Calculated columns are useful for deriving values from the original dataset columns (such as calculating someone's age based on their birth date), doing data cleansing and pre-processing (such as combining column values or substituting one value for another), or for computing new data values based on a number of input variables (such as calculating a profit margin value based on revenue and costs).

Can I refer to a calculated column in another calculated column formula?

No. Calculated column formulas can operate only on the original dataset columns.

What formulas can I use to define a calculated column?

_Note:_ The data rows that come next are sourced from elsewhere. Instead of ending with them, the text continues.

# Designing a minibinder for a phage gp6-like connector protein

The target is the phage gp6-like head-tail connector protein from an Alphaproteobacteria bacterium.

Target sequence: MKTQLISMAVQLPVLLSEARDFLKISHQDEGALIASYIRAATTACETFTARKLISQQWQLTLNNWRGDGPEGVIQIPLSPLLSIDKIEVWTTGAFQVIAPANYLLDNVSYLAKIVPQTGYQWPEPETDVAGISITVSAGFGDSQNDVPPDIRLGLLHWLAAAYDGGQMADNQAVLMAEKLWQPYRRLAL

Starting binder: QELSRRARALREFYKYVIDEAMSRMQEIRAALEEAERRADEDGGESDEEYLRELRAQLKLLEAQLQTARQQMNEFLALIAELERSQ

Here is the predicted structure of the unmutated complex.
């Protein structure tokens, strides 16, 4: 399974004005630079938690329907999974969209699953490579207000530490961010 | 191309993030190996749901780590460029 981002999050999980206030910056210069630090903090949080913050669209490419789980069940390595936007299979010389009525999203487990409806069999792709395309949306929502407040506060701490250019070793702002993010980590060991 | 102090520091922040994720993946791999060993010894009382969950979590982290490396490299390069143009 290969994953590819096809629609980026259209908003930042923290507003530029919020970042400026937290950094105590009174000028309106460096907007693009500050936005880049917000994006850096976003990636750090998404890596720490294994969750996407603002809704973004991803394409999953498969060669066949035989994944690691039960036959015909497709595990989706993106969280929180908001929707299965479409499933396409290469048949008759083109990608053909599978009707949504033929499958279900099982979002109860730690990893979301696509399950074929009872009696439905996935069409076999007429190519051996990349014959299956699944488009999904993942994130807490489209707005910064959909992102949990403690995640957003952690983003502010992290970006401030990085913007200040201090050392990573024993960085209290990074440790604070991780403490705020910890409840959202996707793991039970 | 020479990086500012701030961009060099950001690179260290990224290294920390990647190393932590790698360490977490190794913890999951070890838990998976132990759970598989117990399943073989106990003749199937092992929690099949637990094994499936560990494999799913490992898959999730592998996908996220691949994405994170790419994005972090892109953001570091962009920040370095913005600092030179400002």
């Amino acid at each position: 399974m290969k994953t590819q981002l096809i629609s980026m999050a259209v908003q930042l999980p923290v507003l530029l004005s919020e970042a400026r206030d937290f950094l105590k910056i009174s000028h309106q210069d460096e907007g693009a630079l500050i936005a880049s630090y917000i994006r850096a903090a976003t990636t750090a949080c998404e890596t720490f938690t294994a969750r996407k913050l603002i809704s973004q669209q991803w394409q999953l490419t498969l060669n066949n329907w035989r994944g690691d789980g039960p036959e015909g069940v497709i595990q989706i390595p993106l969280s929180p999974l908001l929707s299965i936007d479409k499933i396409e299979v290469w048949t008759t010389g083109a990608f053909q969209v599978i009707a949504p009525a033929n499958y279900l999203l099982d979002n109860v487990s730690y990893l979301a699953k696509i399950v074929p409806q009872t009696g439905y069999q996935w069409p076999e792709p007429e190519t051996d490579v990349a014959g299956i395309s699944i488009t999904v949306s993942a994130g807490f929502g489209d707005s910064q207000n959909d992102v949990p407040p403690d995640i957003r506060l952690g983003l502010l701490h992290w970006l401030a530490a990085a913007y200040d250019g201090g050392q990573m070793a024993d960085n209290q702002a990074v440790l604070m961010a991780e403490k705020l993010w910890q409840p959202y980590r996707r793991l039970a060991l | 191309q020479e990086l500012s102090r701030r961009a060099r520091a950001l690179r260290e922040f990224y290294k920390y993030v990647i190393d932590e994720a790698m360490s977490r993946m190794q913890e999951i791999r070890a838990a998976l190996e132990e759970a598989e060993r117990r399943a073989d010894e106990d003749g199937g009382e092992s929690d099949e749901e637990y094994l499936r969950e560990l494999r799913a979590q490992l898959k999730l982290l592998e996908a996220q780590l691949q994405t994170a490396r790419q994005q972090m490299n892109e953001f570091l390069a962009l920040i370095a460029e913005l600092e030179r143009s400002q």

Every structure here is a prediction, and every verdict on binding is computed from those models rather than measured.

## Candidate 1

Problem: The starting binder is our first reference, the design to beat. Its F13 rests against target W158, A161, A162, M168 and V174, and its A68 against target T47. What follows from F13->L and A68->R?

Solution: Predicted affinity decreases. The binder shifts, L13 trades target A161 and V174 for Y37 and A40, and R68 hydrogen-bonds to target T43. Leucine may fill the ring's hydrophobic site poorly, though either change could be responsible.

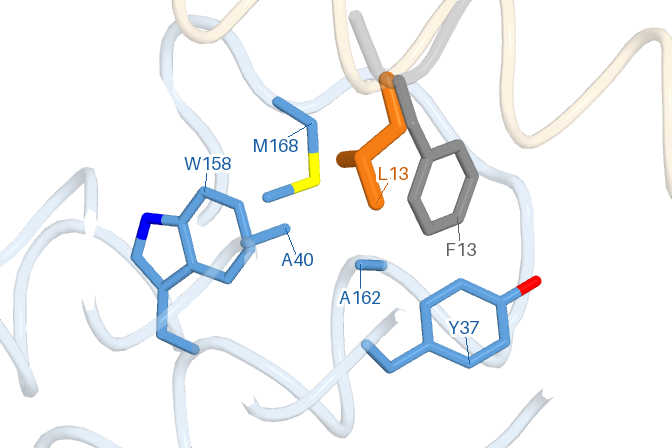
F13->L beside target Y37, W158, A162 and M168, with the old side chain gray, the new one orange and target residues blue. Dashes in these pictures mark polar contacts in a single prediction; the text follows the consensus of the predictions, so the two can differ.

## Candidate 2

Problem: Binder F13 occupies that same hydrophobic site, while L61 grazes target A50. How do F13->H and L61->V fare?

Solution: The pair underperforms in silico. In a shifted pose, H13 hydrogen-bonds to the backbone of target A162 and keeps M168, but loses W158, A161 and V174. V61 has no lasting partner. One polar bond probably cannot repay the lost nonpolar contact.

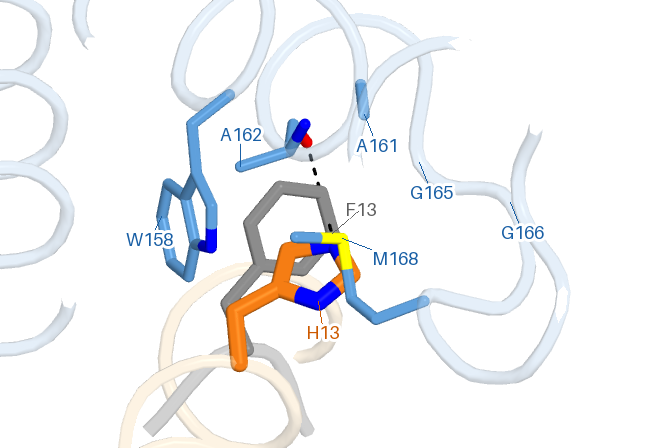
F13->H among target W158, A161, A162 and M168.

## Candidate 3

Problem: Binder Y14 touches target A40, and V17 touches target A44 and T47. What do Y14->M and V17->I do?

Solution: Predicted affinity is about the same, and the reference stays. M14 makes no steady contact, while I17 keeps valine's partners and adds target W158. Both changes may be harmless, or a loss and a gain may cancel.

The formulas that describe a calculated column must be valid SQL expressions that:

  • Would be valid as an item in the column list of a SELECT statement.
  • Use SQL functions and expression syntax supported by the engine you are using to query your data warehouse.
  • Do not require an input or output type that AtScale doesn't support. (For example, SQL functions that operate on map or array data types.)

Can I use aggregate functions in a calculated column formula?

No. Although it is valid SQL, it is not the correct way to add aggregations to an AtScale cube. Instead, define a measure or a calculated member using the aggregate calculations that AtScale supports.

What SQL operators and functions can I use in a calculated column?

If you are using Google BigQuery as your data warehouse, see Functions & Operators in the BigQuery documentation.

If you are using a Hadoop cluster as your data warehouse, the answer depends on the underlying SQL-on-Hadoop engine that you are using. Here are links to the documentation for the SQL-on-Hadoop engines that AtScale supports:

EngineLink to SQL Docs
HiveSQL Functions: https://cwiki.apache.org/confluence/display/Hive/LanguageManual+UDF#LanguageManualUDF-Built-inFunctions Operators: https://cwiki.apache.org/confluence/display/Hive/LanguageManual+UDF#LanguageManualUDF-Built-inOperators
ImpalaSQL Functions: http://www.cloudera.com/content/cloudera/en/documentation/cloudera-impala/v2-0-x/topics/impala_functions.html Operators: http://www.cloudera.com/content/cloudera/en/documentation/cloudera-impala/v2-0-x/topics/impala_operators.html
SparkSQLSpark SQL is designed to be compatible with the Hive Metastore, SerDes and UDFs. Currently Spark SQL is based on Hive 0.12.0 and 0.13.1. https://spark.apache.org/docs/latest/sql-programming-guide.html#compatibility-with-apache-hive

Is the AS statement supported?

Yes, except when using InterSystems IRIS as a data warehouse.

The AS (alias) statement is not supported by InterSystems IRIS, and you should not use it in the formula for a calculated column. Using it with such a data warehouse would lead to failed queries with "Unsupported CAST target specified" message.